_Task item_
Provide only the number of lines below that hold "just".

_Available data_
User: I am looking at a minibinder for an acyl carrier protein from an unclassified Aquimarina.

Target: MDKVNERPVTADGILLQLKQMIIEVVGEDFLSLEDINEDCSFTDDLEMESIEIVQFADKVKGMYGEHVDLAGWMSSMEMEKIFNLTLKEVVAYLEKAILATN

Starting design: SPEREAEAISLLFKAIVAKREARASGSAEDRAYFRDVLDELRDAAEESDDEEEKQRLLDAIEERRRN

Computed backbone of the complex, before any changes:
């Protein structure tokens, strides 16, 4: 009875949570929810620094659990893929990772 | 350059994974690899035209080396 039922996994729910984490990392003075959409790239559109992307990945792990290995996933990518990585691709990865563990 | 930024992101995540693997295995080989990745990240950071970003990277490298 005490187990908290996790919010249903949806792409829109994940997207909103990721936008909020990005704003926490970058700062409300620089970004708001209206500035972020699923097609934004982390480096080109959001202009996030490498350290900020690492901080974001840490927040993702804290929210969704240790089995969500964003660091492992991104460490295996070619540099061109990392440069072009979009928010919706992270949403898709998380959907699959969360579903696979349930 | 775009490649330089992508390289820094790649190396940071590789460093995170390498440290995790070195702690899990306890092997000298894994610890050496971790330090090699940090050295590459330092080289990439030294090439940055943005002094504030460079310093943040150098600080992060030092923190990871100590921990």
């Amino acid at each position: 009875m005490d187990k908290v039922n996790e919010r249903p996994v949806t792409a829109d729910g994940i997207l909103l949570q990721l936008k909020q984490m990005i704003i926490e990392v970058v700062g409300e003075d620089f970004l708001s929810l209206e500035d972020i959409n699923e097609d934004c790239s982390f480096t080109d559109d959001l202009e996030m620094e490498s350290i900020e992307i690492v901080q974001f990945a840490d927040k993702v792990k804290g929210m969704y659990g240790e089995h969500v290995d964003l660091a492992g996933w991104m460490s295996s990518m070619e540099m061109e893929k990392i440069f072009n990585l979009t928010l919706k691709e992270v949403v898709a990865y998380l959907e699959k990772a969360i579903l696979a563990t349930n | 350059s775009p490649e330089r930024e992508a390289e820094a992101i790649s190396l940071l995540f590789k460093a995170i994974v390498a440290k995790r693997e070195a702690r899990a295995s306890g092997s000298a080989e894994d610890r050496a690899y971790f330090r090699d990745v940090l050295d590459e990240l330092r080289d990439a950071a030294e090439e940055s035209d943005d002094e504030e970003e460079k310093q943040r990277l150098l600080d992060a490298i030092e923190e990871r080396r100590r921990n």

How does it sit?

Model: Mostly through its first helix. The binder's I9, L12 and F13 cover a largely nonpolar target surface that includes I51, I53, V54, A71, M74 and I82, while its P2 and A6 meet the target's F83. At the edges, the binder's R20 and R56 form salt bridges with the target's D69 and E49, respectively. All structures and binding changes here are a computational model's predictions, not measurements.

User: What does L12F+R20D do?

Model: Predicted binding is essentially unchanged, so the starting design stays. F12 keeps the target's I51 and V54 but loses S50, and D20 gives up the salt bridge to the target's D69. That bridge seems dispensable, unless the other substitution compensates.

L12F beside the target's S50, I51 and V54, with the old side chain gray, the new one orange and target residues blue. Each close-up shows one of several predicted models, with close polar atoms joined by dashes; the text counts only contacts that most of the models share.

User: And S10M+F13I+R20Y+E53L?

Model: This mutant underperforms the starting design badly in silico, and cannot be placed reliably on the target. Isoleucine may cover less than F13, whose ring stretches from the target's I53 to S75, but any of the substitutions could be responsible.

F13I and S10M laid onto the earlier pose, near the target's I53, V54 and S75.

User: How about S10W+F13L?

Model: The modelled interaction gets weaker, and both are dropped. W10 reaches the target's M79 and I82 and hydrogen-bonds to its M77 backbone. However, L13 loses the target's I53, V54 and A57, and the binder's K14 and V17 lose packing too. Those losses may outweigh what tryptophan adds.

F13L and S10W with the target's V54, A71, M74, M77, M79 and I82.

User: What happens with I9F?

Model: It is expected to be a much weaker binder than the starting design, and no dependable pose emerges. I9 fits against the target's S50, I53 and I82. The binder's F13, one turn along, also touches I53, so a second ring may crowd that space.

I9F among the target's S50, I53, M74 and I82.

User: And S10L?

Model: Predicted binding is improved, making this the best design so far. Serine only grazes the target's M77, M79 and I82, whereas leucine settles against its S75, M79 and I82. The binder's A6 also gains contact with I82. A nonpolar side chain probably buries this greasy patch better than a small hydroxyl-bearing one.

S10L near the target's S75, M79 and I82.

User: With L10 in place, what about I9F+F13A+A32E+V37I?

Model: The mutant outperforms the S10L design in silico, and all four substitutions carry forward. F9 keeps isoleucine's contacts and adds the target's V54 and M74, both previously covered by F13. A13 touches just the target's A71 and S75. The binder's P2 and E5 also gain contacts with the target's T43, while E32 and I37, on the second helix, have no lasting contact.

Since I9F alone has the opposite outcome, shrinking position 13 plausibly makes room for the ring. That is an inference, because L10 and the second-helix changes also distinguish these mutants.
==
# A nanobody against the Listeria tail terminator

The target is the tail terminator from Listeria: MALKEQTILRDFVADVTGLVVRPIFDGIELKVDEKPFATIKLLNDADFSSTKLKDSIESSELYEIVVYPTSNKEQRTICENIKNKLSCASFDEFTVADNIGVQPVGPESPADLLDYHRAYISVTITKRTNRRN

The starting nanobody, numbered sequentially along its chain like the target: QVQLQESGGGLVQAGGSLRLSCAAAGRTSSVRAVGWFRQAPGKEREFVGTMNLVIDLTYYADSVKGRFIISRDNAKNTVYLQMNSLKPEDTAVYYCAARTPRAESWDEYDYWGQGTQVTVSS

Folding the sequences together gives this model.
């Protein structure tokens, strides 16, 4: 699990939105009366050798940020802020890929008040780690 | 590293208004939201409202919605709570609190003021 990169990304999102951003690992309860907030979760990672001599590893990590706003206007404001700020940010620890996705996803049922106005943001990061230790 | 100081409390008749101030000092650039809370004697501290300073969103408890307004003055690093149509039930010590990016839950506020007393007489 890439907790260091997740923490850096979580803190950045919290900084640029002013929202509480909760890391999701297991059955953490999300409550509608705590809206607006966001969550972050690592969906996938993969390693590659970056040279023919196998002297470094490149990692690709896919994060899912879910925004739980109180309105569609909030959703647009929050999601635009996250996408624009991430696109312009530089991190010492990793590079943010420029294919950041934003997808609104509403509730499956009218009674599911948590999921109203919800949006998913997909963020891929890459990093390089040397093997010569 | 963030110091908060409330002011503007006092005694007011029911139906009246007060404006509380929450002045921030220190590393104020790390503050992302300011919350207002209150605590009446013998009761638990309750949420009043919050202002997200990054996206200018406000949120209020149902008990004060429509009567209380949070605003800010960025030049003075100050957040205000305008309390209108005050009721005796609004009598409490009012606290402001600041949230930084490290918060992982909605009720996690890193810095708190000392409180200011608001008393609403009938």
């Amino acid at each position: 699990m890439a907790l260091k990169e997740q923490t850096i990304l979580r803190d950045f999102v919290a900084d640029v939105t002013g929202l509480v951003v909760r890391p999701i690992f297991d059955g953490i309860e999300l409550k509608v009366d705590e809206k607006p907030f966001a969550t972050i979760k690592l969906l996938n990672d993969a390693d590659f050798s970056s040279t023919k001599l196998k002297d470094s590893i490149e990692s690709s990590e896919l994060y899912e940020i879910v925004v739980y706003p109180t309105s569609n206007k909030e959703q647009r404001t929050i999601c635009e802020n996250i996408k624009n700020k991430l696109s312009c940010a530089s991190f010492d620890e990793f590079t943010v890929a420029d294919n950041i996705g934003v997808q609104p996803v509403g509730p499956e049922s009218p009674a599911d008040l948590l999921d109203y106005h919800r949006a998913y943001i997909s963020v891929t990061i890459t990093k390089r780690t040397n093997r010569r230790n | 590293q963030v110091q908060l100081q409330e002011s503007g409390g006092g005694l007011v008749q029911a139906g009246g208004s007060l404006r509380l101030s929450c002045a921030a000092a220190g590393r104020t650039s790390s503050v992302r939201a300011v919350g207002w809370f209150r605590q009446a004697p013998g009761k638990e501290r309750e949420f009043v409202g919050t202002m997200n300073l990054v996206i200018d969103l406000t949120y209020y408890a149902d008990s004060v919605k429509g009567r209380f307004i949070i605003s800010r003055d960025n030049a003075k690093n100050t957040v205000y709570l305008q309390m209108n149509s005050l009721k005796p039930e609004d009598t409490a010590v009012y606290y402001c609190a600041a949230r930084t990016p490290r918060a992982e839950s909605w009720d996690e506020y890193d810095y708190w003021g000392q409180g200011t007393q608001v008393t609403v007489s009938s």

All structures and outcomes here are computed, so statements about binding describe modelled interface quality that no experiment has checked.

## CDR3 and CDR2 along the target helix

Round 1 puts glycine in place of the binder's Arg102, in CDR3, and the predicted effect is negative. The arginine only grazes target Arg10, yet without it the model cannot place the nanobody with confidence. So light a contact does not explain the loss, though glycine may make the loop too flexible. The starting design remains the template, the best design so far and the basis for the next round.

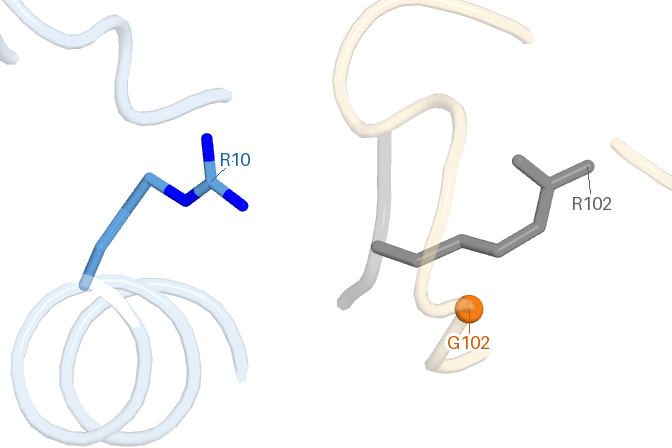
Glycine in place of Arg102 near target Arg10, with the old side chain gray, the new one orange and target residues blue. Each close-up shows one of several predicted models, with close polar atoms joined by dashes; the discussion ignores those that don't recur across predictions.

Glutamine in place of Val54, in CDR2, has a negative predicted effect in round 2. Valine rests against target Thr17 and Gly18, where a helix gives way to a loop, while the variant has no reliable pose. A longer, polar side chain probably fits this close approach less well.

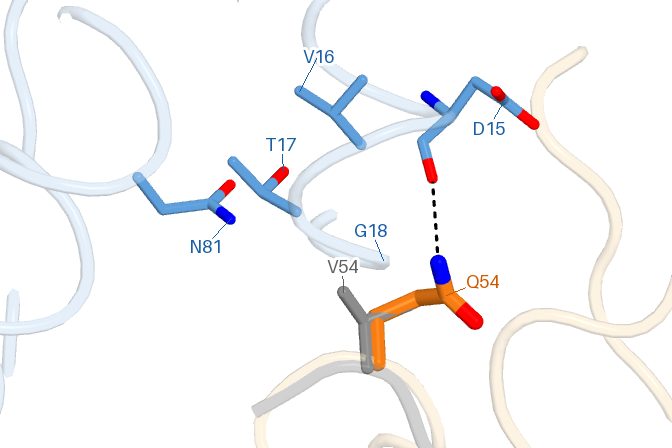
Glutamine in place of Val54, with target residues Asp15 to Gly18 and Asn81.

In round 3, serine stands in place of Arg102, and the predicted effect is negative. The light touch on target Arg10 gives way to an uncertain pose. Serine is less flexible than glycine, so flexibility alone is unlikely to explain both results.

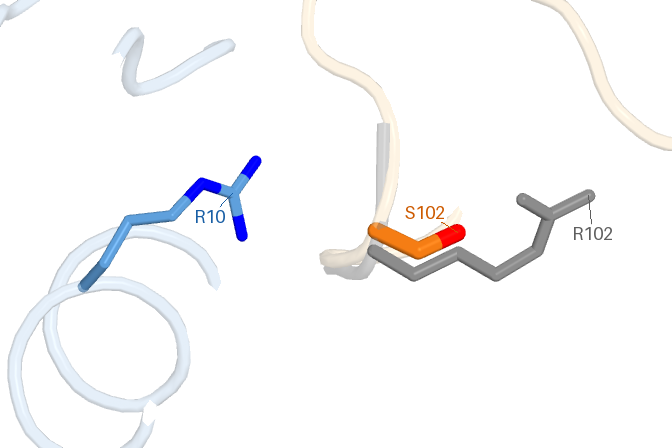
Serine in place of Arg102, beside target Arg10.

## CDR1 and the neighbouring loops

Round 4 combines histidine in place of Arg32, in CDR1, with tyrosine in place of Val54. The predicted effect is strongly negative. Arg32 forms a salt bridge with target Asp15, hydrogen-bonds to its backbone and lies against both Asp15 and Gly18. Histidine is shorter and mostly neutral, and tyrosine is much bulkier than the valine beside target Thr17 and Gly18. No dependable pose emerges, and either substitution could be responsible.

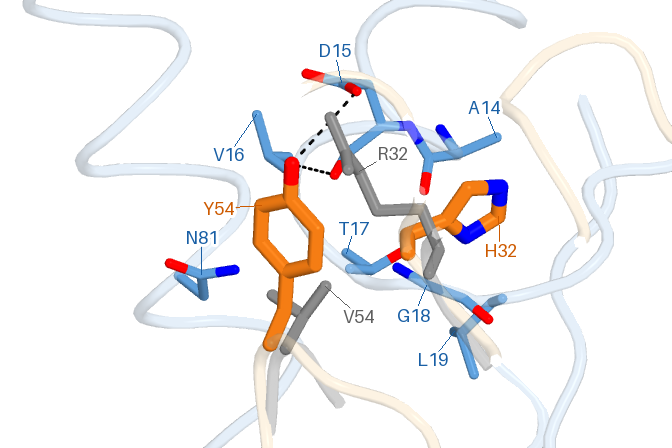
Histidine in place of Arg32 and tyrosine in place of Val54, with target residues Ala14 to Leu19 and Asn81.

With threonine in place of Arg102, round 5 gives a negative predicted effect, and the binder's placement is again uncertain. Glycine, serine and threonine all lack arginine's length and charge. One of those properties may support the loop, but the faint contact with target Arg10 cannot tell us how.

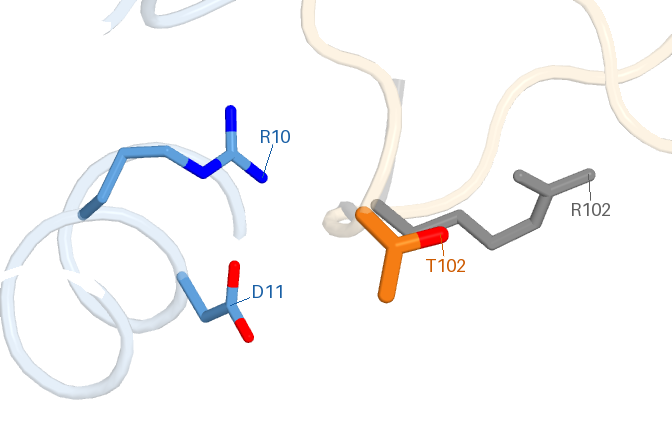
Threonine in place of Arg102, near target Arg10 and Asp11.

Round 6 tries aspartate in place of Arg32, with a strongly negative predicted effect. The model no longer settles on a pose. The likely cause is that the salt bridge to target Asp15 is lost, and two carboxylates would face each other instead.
---
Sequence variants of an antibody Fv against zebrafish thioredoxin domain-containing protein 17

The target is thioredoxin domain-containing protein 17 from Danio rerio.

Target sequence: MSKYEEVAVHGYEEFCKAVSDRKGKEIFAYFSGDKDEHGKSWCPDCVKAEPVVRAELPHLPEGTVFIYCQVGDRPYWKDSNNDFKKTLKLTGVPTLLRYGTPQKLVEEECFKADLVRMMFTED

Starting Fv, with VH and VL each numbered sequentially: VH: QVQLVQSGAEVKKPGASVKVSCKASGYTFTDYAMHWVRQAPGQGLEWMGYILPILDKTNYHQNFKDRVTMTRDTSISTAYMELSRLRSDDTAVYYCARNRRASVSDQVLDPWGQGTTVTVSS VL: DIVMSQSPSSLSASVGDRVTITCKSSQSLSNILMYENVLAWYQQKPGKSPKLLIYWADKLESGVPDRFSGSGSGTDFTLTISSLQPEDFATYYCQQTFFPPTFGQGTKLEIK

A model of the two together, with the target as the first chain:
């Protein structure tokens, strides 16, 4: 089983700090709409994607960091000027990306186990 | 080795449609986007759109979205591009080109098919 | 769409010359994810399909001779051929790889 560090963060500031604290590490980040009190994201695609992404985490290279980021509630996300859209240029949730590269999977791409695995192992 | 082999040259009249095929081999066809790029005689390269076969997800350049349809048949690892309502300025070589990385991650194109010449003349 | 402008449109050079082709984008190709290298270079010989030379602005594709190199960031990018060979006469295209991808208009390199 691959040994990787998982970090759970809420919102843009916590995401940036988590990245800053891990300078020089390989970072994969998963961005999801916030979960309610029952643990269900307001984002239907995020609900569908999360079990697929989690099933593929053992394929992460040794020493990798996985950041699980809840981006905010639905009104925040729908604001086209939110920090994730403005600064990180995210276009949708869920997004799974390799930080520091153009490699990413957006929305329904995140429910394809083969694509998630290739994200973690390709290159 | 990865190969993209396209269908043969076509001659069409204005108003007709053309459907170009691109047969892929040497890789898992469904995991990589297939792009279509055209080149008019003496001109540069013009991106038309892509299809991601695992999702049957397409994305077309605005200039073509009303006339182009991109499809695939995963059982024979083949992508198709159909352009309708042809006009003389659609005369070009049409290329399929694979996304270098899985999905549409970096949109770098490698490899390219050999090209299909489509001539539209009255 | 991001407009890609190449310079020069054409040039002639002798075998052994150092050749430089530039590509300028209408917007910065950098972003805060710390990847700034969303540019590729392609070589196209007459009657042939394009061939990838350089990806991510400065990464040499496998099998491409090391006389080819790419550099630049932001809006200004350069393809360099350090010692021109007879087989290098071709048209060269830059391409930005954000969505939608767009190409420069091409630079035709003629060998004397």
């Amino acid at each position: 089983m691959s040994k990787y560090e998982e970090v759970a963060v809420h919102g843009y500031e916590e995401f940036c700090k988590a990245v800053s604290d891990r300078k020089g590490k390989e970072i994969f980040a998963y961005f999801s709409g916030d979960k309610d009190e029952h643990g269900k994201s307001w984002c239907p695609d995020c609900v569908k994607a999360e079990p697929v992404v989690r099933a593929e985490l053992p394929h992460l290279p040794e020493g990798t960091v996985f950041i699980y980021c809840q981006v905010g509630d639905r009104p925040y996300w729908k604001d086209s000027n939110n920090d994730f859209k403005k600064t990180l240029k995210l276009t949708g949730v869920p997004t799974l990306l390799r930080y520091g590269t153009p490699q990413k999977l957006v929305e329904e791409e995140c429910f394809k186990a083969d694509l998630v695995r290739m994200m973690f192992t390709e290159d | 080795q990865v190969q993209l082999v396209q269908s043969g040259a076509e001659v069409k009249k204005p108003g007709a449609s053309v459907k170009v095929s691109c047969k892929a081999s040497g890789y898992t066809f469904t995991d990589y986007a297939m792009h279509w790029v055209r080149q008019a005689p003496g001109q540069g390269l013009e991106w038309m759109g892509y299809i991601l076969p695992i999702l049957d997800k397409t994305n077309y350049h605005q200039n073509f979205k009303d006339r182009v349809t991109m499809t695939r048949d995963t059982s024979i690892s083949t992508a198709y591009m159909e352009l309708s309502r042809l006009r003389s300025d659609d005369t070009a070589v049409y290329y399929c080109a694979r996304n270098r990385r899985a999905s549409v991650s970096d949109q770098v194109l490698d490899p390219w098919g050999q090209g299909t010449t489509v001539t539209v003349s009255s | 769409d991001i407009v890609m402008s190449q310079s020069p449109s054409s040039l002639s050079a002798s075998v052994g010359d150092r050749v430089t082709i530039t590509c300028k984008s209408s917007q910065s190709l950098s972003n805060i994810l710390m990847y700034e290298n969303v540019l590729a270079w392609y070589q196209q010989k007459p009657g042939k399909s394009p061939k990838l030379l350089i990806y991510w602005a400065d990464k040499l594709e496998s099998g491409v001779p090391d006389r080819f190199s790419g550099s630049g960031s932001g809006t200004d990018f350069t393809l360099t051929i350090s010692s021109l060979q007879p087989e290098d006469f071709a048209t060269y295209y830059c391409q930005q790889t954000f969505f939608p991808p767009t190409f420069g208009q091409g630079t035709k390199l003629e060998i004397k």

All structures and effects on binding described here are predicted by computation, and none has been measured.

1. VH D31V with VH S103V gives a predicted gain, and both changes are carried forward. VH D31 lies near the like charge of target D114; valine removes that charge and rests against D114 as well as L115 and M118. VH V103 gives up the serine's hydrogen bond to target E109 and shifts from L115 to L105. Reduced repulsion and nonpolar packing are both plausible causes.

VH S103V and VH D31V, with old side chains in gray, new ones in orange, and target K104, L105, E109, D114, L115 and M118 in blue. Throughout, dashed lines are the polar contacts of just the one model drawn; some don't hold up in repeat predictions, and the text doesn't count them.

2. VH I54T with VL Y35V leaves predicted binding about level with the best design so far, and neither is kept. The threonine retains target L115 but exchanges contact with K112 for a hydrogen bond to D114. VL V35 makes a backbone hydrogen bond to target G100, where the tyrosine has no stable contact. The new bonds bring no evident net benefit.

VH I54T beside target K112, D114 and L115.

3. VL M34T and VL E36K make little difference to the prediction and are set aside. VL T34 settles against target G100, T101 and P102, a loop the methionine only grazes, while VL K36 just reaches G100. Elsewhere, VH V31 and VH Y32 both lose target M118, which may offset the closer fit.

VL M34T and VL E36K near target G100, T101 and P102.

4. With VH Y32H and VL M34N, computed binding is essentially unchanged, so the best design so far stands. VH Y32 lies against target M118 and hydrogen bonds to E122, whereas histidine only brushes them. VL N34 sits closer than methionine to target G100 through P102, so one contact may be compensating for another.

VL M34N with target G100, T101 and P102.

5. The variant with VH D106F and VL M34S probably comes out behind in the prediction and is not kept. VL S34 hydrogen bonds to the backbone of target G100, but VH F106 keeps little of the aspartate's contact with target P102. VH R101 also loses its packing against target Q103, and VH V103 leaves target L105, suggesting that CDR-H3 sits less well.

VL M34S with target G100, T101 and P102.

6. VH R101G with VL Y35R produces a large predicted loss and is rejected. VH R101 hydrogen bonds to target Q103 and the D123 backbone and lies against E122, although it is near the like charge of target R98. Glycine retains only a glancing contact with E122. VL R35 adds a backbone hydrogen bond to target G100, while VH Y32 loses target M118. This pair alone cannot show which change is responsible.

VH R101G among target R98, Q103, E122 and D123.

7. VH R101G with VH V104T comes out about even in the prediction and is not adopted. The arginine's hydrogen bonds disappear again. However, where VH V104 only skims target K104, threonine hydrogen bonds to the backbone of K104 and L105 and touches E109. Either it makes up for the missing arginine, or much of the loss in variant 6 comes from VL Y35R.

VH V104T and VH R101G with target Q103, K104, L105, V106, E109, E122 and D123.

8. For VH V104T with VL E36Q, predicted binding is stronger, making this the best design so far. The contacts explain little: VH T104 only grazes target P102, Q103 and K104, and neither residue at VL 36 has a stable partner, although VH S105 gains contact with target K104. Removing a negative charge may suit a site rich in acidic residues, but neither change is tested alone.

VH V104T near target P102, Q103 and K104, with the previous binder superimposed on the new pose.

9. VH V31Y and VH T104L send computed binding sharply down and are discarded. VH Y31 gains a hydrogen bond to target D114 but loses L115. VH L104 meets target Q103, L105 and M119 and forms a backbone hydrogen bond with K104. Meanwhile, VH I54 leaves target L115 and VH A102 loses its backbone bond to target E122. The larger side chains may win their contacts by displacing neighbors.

_Response to this task_
3